Two companies with vast experience in the construction of luxury hotels and residences are interested in building a hotel on a city-owned parcel adjacent to the Palm Avenue parking garage, close to the intersection of North Palm Avenue and Cocoanut Avenue.
Sarasota-based Floridays Development Co. and Atlanta-based Jebco Ventures Inc., which also has a Sarasota office, held a closed-door meeting with city staff Tuesday at City Hall to discuss their proposals during an invitation-to-negotiation session.
City Purchasing Manager Mary Tucker said the city has until Dec. 16 to negotiate a deal with either company, with the results to be presented to the Sarasota City Commission.
“The goal is to narrow down the candidate and present the findings to the commissioners early next year,” Tucker said.
Meanwhile, discussions with both companies are closed to the public, and neither party can discuss with the public its proposal for a hotel on the 40,000-acre site, which is permitted for a 10-story hotel. The state’s Sunshine Laws grant more latitude to closed meetings when they involve economic development decisions.
Floridays was founded in 1990 in Sarasota; its portfolio of resorts and hotels includes the Grande Riviera and Sarasota Bay Club resort communities in Sarasota and the Floridays Orlando Resort in Orlando. Floridays also has built a variety of residential communities and assisted-living facilities in areas such as Naples, Viera, Coral Springs and Tamarac.
Jebco Ventures is a 30-year-old company that has constructed a variety of high-rise residential buildings, mixed-use development, freestanding retail development, neighborhood retail centers and luxury residences and apartment buildings.
Although Jebco has developed properties for national retailers such as Home Depot and
Wal-Mart, its website also states that it “works selectively with outside partners to develop joint venture opportunities.”
Locally, Jebco’s portfolio includes downtown Sarasota’s Vista Bay Point two-building, luxury condominium towers. Jebco bought the land where Vista Bay Point sits and coordinated the development and sales of the 16 residences, which were completed in 2005.
City Planner Steve Stancel said last month, “It’s a goal of the city to have a working hotel right in the urban core … (The Palm Avenue parcel) makes for a good site because it’s a block-and-a-half from the waterfront and a block from Main Street. It’s an attractive site for a hotel developer.”
General negotiation parameters, Stancel said, include a willingness to put a hotel on the site, the mandatory use of the adjacent parking garage and the purchase of the land from the city.

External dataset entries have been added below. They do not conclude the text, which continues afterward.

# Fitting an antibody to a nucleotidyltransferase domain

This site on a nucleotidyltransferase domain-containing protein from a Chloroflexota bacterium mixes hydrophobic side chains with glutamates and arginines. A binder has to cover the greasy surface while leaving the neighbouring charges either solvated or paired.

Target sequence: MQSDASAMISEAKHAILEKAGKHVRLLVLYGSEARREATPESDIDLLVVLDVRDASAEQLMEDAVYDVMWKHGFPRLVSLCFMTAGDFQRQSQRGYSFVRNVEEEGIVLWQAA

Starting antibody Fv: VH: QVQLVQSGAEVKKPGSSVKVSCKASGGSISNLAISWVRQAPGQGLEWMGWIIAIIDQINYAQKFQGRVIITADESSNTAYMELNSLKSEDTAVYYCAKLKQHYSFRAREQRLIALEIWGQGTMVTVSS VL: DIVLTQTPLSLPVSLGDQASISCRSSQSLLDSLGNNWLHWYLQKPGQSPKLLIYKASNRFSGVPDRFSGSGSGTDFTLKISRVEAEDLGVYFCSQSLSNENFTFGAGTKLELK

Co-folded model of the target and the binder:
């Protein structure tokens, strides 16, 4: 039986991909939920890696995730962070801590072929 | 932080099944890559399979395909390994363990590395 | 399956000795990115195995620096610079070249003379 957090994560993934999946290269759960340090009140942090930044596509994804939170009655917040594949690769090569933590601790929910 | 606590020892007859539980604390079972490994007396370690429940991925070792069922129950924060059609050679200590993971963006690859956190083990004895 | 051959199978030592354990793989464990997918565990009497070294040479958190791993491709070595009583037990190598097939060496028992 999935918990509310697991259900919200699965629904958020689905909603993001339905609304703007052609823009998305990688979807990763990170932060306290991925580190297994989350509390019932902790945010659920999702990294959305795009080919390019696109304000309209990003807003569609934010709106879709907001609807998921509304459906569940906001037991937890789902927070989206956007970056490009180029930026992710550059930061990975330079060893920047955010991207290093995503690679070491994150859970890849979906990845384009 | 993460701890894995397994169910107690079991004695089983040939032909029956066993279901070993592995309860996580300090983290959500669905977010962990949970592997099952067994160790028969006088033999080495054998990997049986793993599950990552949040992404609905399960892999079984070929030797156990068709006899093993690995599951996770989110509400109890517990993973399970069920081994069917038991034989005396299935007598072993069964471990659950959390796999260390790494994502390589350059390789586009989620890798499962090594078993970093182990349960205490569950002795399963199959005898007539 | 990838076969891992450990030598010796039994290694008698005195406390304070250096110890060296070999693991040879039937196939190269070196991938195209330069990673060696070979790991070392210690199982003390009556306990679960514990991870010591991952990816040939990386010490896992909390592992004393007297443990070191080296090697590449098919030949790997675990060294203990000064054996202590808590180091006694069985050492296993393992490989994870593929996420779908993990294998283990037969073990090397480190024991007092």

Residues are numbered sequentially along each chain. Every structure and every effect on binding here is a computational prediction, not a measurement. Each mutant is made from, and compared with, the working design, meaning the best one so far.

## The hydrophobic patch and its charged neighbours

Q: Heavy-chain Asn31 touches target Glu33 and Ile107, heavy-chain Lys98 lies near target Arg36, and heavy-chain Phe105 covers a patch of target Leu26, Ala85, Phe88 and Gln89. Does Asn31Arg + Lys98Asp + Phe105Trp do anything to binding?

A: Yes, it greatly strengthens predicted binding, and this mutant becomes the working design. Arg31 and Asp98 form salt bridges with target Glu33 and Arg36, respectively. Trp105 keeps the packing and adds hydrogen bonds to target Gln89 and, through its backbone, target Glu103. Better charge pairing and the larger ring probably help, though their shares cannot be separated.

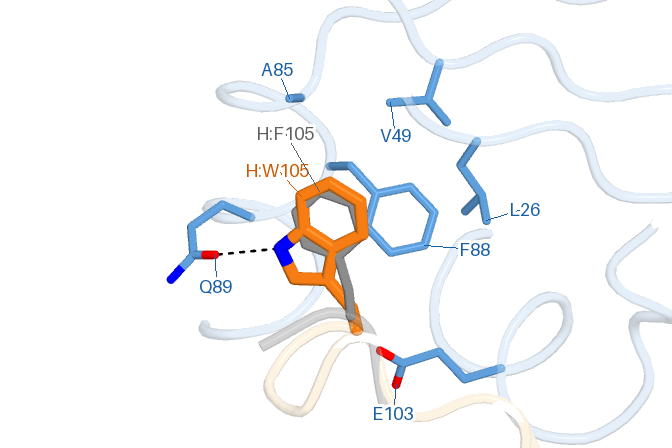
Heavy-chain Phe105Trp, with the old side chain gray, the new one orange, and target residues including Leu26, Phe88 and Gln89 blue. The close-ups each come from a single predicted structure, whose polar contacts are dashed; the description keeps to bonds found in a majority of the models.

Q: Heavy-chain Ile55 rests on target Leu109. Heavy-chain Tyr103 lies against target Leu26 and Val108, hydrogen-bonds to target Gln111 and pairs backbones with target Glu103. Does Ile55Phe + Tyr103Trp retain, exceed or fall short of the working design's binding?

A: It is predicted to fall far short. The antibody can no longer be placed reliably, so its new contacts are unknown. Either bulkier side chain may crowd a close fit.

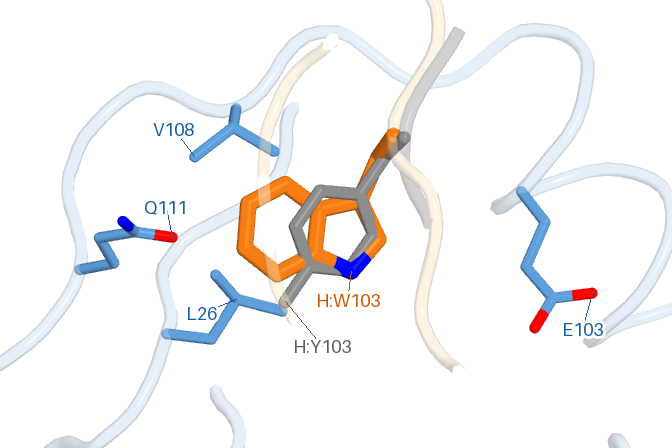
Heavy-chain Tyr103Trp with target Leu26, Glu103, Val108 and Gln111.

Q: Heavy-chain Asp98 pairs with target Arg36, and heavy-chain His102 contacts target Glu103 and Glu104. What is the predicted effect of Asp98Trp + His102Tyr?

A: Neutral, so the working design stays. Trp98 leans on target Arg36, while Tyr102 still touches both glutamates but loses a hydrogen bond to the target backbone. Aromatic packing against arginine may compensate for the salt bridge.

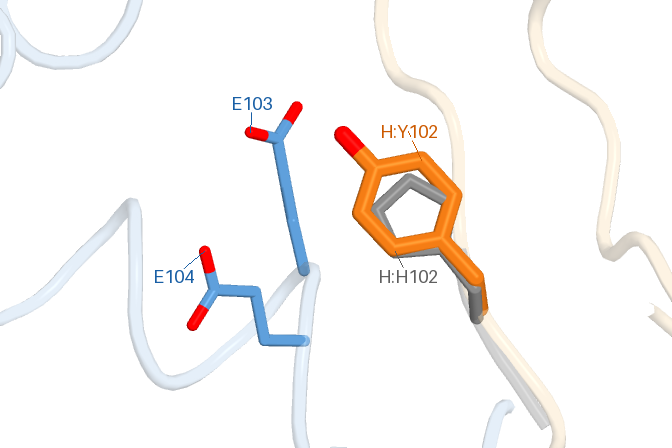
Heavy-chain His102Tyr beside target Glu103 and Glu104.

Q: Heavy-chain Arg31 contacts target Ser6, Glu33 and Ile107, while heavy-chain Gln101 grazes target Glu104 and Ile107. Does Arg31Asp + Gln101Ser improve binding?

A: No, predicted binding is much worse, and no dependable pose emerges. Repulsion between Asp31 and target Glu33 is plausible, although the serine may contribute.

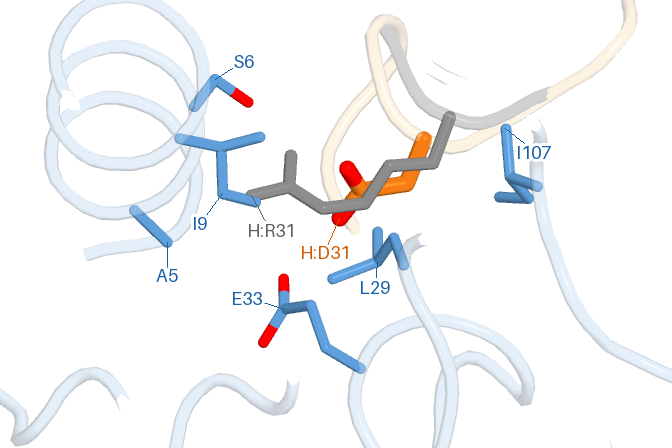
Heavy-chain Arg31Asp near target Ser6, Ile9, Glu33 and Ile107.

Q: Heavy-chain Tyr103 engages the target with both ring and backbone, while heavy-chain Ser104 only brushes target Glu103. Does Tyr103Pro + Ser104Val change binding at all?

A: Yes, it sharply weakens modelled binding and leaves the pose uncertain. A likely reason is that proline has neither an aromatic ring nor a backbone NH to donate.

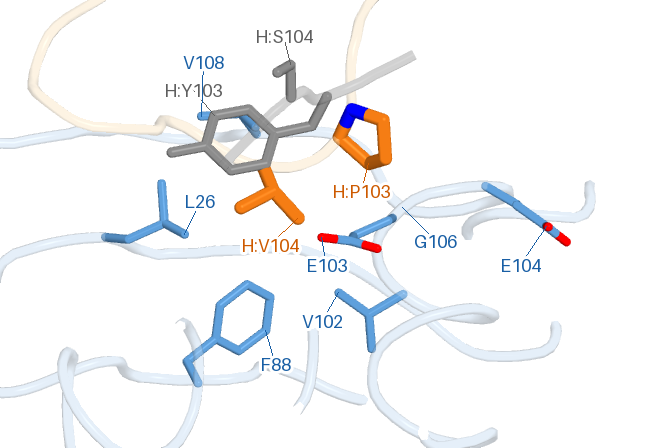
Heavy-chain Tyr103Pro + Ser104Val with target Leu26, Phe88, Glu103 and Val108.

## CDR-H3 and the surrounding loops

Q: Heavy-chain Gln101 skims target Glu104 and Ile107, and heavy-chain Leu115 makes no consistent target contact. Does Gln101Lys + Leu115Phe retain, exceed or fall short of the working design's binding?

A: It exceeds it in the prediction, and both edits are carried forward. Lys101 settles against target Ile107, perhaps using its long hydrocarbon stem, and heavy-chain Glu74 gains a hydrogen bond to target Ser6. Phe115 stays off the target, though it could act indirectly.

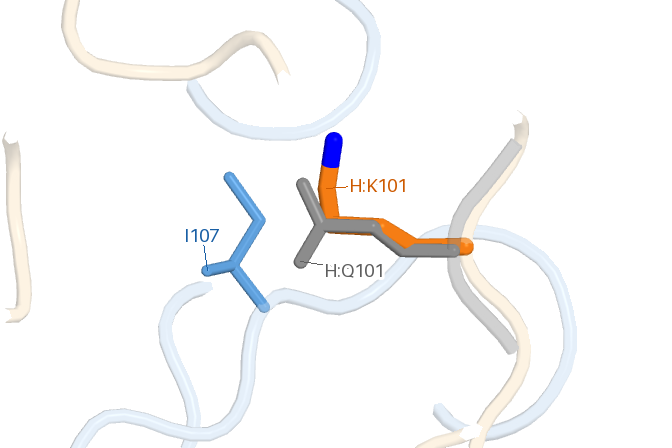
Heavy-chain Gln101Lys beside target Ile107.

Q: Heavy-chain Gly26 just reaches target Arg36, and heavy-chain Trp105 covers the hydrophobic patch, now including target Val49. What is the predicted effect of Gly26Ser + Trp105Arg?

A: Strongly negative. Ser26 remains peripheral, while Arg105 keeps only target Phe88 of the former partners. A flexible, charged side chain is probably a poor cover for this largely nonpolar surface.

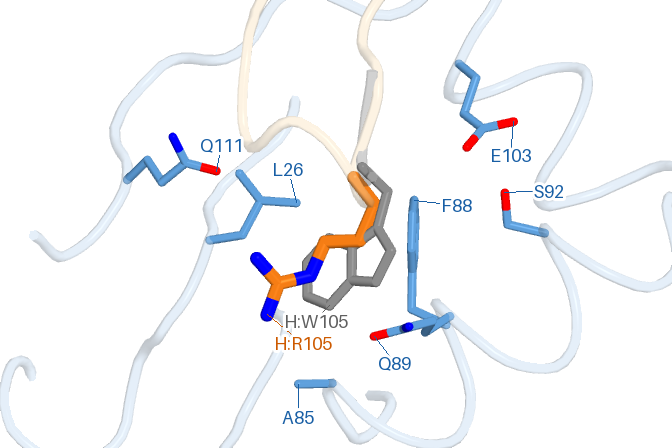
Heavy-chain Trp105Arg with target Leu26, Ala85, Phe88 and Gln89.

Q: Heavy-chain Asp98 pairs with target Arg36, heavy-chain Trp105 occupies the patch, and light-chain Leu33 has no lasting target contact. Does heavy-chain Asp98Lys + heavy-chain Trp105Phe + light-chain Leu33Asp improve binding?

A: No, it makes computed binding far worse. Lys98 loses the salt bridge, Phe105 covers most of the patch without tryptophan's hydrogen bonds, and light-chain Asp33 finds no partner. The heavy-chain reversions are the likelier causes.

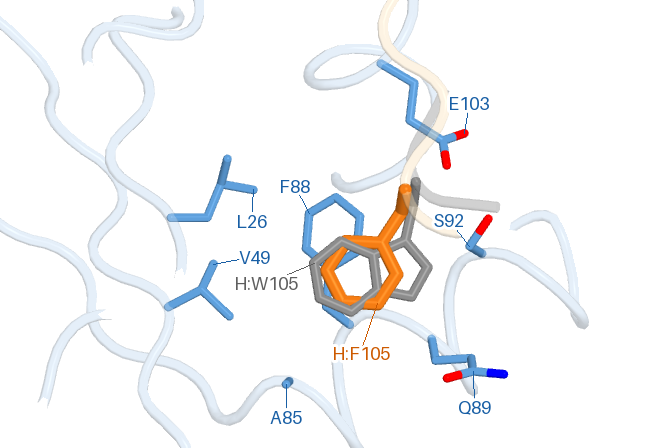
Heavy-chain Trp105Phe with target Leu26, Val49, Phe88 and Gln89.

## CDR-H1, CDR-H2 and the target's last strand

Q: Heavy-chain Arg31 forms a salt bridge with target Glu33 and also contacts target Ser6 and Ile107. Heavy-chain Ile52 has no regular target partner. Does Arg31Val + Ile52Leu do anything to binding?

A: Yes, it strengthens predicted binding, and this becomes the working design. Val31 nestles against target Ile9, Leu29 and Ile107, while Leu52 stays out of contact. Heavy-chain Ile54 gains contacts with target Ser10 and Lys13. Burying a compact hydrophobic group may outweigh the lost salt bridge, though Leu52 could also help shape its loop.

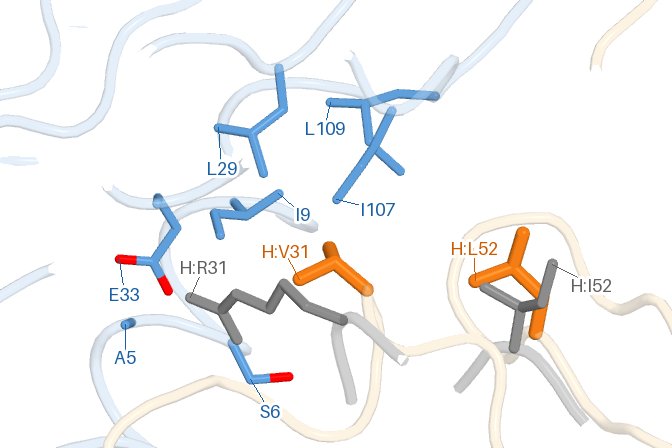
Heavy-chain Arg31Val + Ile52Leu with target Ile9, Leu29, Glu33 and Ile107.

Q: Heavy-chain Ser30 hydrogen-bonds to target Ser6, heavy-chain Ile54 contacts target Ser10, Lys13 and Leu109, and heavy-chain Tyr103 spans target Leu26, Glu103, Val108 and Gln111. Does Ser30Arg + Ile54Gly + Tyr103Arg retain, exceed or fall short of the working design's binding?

Once staff completes its negotiations with prospective developers, it will make a recommendation to the Community Redevelopment Agency Advisory Board before the City Commission reviews the selection.
City Manager Bob Bartolotta said he believes officials have reviewed “very good proposals.”
At the same time, city staff is working on the development of the retail space on the ground floor of the Palm Avenue parking garage. The lowest of four bidders for that space came in at $1.6 million.
In a related matter, the commission will hold a discussion at its 2:30 p.m. Monday, Dec. 5, regular meeting to decide whether city staff should change the bid process for the future State Street parking garage, which the city has agreed to build in the next four years, to an invitation-to-negotiate process, similar to the hotel development plan.
The city already has issued a request for proposals to begin soliciting a design build team this summer for the State Street garage, but at least one interested party has requested an invitation-to-negotiate process.
There already has been preliminary discussion about a year-round farmers market and a CVS Pharmacy on the future first floor of the State Street garage.